__YOUR TASK__
Set all the entries down once more, with nothing altered.

[Dataset entries]
◆ ◆ ◆ ◆ ◆

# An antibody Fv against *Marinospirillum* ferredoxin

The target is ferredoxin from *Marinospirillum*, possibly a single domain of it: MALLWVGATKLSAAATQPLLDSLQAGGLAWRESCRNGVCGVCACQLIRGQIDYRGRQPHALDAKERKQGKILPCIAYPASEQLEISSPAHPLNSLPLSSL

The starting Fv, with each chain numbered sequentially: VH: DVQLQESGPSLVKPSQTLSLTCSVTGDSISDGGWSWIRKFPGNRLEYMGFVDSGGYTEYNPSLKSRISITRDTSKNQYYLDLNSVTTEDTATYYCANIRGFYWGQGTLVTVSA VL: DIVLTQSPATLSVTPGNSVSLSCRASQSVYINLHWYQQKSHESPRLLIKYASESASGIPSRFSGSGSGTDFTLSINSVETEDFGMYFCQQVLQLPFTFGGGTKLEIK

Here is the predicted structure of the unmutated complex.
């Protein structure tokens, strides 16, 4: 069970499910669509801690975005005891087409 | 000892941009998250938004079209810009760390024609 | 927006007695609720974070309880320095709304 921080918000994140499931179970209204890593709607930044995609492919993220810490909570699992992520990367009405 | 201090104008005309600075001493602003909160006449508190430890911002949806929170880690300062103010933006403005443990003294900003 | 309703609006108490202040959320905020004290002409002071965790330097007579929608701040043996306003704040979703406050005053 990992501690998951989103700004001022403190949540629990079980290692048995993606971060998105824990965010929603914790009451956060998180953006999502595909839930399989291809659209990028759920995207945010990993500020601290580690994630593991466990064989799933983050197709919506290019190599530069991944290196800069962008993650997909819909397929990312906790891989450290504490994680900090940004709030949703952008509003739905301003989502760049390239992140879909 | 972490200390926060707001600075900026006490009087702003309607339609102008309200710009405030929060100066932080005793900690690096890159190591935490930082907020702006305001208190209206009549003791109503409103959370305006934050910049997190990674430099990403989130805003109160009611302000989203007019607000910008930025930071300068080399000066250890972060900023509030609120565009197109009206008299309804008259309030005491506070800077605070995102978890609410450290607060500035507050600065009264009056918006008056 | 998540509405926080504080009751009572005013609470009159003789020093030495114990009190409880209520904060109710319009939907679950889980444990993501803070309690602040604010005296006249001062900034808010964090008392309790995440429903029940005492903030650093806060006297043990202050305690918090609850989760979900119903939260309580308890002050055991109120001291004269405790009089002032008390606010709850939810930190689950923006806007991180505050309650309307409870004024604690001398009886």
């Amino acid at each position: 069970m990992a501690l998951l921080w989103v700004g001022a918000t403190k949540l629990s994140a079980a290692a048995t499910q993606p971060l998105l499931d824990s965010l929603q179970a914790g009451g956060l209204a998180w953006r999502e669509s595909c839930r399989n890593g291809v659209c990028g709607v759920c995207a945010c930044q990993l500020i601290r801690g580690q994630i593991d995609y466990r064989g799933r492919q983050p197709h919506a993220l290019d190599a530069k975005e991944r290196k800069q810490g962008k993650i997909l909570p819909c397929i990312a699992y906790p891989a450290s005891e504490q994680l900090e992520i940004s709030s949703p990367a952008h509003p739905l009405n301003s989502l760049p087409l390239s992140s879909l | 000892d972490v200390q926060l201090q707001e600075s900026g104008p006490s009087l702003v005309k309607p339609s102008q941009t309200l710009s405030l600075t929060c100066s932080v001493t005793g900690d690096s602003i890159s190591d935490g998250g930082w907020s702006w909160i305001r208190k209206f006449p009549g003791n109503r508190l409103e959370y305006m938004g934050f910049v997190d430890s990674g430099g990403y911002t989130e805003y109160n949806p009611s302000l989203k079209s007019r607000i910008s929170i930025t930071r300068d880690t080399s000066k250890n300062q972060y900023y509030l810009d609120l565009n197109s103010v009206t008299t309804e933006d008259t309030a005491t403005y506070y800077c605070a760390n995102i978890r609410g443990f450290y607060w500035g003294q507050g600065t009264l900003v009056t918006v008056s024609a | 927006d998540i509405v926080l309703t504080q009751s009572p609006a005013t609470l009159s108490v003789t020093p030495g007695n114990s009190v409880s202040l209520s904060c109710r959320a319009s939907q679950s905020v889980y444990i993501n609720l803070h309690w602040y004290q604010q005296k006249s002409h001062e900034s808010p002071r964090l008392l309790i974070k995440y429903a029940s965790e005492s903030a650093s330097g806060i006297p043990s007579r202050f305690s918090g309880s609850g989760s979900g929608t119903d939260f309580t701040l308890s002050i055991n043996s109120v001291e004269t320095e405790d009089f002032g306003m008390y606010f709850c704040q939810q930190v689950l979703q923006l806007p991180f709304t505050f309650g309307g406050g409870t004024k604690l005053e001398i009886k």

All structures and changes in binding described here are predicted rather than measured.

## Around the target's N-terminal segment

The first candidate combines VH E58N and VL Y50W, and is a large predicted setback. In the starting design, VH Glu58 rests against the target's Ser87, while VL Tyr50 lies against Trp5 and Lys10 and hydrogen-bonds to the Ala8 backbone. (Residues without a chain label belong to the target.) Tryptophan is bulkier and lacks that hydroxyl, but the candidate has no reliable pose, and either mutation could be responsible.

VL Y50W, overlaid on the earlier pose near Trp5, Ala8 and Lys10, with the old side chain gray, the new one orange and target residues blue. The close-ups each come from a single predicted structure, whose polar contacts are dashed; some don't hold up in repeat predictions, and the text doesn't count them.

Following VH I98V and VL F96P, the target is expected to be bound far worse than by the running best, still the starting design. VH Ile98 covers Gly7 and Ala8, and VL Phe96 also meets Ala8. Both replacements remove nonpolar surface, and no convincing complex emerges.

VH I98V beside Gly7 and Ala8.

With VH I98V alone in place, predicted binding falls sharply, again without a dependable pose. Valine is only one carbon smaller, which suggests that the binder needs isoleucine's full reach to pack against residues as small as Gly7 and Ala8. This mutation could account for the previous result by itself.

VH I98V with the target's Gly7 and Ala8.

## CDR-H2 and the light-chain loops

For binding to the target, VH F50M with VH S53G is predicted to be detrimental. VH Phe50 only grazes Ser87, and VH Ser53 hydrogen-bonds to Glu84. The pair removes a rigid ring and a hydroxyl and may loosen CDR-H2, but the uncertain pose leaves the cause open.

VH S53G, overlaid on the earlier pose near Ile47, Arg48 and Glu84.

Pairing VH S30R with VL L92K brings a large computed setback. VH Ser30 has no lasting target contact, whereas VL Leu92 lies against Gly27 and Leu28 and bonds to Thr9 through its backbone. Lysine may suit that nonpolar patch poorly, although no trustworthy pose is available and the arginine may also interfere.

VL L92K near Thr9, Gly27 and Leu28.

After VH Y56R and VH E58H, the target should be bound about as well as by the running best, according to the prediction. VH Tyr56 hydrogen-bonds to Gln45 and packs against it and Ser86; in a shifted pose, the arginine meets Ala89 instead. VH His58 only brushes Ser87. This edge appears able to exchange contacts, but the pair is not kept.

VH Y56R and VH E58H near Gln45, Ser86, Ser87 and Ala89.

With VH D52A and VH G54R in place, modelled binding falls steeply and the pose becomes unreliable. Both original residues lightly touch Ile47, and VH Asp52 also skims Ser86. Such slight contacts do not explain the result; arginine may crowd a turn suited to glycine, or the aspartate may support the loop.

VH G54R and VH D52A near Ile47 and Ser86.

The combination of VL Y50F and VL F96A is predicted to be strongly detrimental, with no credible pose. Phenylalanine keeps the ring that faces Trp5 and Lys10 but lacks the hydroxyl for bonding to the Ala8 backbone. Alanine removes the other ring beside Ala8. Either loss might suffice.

◆ ◆ ◆ ◆ ◆

__SOLUTION FOR THIS TASK__
# An antibody Fv against *Marinospirillum* ferredoxin

The target is ferredoxin from *Marinospirillum*, possibly a single domain of it: MALLWVGATKLSAAATQPLLDSLQAGGLAWRESCRNGVCGVCACQLIRGQIDYRGRQPHALDAKERKQGKILPCIAYPASEQLEISSPAHPLNSLPLSSL

The starting Fv, with each chain numbered sequentially: VH: DVQLQESGPSLVKPSQTLSLTCSVTGDSISDGGWSWIRKFPGNRLEYMGFVDSGGYTEYNPSLKSRISITRDTSKNQYYLDLNSVTTEDTATYYCANIRGFYWGQGTLVTVSA VL: DIVLTQSPATLSVTPGNSVSLSCRASQSVYINLHWYQQKSHESPRLLIKYASESASGIPSRFSGSGSGTDFTLSINSVETEDFGMYFCQQVLQLPFTFGGGTKLEIK

Here is the predicted structure of the unmutated complex.
């Protein structure tokens, strides 16, 4: 069970499910669509801690975005005891087409 | 000892941009998250938004079209810009760390024609 | 927006007695609720974070309880320095709304 921080918000994140499931179970209204890593709607930044995609492919993220810490909570699992992520990367009405 | 201090104008005309600075001493602003909160006449508190430890911002949806929170880690300062103010933006403005443990003294900003 | 309703609006108490202040959320905020004290002409002071965790330097007579929608701040043996306003704040979703406050005053 990992501690998951989103700004001022403190949540629990079980290692048995993606971060998105824990965010929603914790009451956060998180953006999502595909839930399989291809659209990028759920995207945010990993500020601290580690994630593991466990064989799933983050197709919506290019190599530069991944290196800069962008993650997909819909397929990312906790891989450290504490994680900090940004709030949703952008509003739905301003989502760049390239992140879909 | 972490200390926060707001600075900026006490009087702003309607339609102008309200710009405030929060100066932080005793900690690096890159190591935490930082907020702006305001208190209206009549003791109503409103959370305006934050910049997190990674430099990403989130805003109160009611302000989203007019607000910008930025930071300068080399000066250890972060900023509030609120565009197109009206008299309804008259309030005491506070800077605070995102978890609410450290607060500035507050600065009264009056918006008056 | 998540509405926080504080009751009572005013609470009159003789020093030495114990009190409880209520904060109710319009939907679950889980444990993501803070309690602040604010005296006249001062900034808010964090008392309790995440429903029940005492903030650093806060006297043990202050305690918090609850989760979900119903939260309580308890002050055991109120001291004269405790009089002032008390606010709850939810930190689950923006806007991180505050309650309307409870004024604690001398009886």
């Amino acid at each position: 069970m990992a501690l998951l921080w989103v700004g001022a918000t403190k949540l629990s994140a079980a290692a048995t499910q993606p971060l998105l499931d824990s965010l929603q179970a914790g009451g956060l209204a998180w953006r999502e669509s595909c839930r399989n890593g291809v659209c990028g709607v759920c995207a945010c930044q990993l500020i601290r801690g580690q994630i593991d995609y466990r064989g799933r492919q983050p197709h919506a993220l290019d190599a530069k975005e991944r290196k800069q810490g962008k993650i997909l909570p819909c397929i990312a699992y906790p891989a450290s005891e504490q994680l900090e992520i940004s709030s949703p990367a952008h509003p739905l009405n301003s989502l760049p087409l390239s992140s879909l | 000892d972490v200390q926060l201090q707001e600075s900026g104008p006490s009087l702003v005309k309607p339609s102008q941009t309200l710009s405030l600075t929060c100066s932080v001493t005793g900690d690096s602003i890159s190591d935490g998250g930082w907020s702006w909160i305001r208190k209206f006449p009549g003791n109503r508190l409103e959370y305006m938004g934050f910049v997190d430890s990674g430099g990403y911002t989130e805003y109160n949806p009611s302000l989203k079209s007019r607000i910008s929170i930025t930071r300068d880690t080399s000066k250890n300062q972060y900023y509030l810009d609120l565009n197109s103010v009206t008299t309804e933006d008259t309030a005491t403005y506070y800077c605070a760390n995102i978890r609410g443990f450290y607060w500035g003294q507050g600065t009264l900003v009056t918006v008056s024609a | 927006d998540i509405v926080l309703t504080q009751s009572p609006a005013t609470l009159s108490v003789t020093p030495g007695n114990s009190v409880s202040l209520s904060c109710r959320a319009s939907q679950s905020v889980y444990i993501n609720l803070h309690w602040y004290q604010q005296k006249s002409h001062e900034s808010p002071r964090l008392l309790i974070k995440y429903a029940s965790e005492s903030a650093s330097g806060i006297p043990s007579r202050f305690s918090g309880s609850g989760s979900g929608t119903d939260f309580t701040l308890s002050i055991n043996s109120v001291e004269t320095e405790d009089f002032g306003m008390y606010f709850c704040q939810q930190v689950l979703q923006l806007p991180f709304t505050f309650g309307g406050g409870t004024k604690l005053e001398i009886k």

All structures and changes in binding described here are predicted rather than measured.

## Around the target's N-terminal segment

The first candidate combines VH E58N and VL Y50W, and is a large predicted setback. In the starting design, VH Glu58 rests against the target's Ser87, while VL Tyr50 lies against Trp5 and Lys10 and hydrogen-bonds to the Ala8 backbone. (Residues without a chain label belong to the target.) Tryptophan is bulkier and lacks that hydroxyl, but the candidate has no reliable pose, and either mutation could be responsible.

VL Y50W, overlaid on the earlier pose near Trp5, Ala8 and Lys10, with the old side chain gray, the new one orange and target residues blue. The close-ups each come from a single predicted structure, whose polar contacts are dashed; some don't hold up in repeat predictions, and the text doesn't count them.

Following VH I98V and VL F96P, the target is expected to be bound far worse than by the running best, still the starting design. VH Ile98 covers Gly7 and Ala8, and VL Phe96 also meets Ala8. Both replacements remove nonpolar surface, and no convincing complex emerges.

VH I98V beside Gly7 and Ala8.

With VH I98V alone in place, predicted binding falls sharply, again without a dependable pose. Valine is only one carbon smaller, which suggests that the binder needs isoleucine's full reach to pack against residues as small as Gly7 and Ala8. This mutation could account for the previous result by itself.

VH I98V with the target's Gly7 and Ala8.

## CDR-H2 and the light-chain loops

For binding to the target, VH F50M with VH S53G is predicted to be detrimental. VH Phe50 only grazes Ser87, and VH Ser53 hydrogen-bonds to Glu84. The pair removes a rigid ring and a hydroxyl and may loosen CDR-H2, but the uncertain pose leaves the cause open.

VH S53G, overlaid on the earlier pose near Ile47, Arg48 and Glu84.

Pairing VH S30R with VL L92K brings a large computed setback. VH Ser30 has no lasting target contact, whereas VL Leu92 lies against Gly27 and Leu28 and bonds to Thr9 through its backbone. Lysine may suit that nonpolar patch poorly, although no trustworthy pose is available and the arginine may also interfere.

VL L92K near Thr9, Gly27 and Leu28.

After VH Y56R and VH E58H, the target should be bound about as well as by the running best, according to the prediction. VH Tyr56 hydrogen-bonds to Gln45 and packs against it and Ser86; in a shifted pose, the arginine meets Ala89 instead. VH His58 only brushes Ser87. This edge appears able to exchange contacts, but the pair is not kept.

VH Y56R and VH E58H near Gln45, Ser86, Ser87 and Ala89.

With VH D52A and VH G54R in place, modelled binding falls steeply and the pose becomes unreliable. Both original residues lightly touch Ile47, and VH Asp52 also skims Ser86. Such slight contacts do not explain the result; arginine may crowd a turn suited to glycine, or the aspartate may support the loop.

VH G54R and VH D52A near Ile47 and Ser86.

The combination of VL Y50F and VL F96A is predicted to be strongly detrimental, with no credible pose. Phenylalanine keeps the ring that faces Trp5 and Lys10 but lacks the hydroxyl for bonding to the Ala8 backbone. Alanine removes the other ring beside Ala8. Either loss might suffice.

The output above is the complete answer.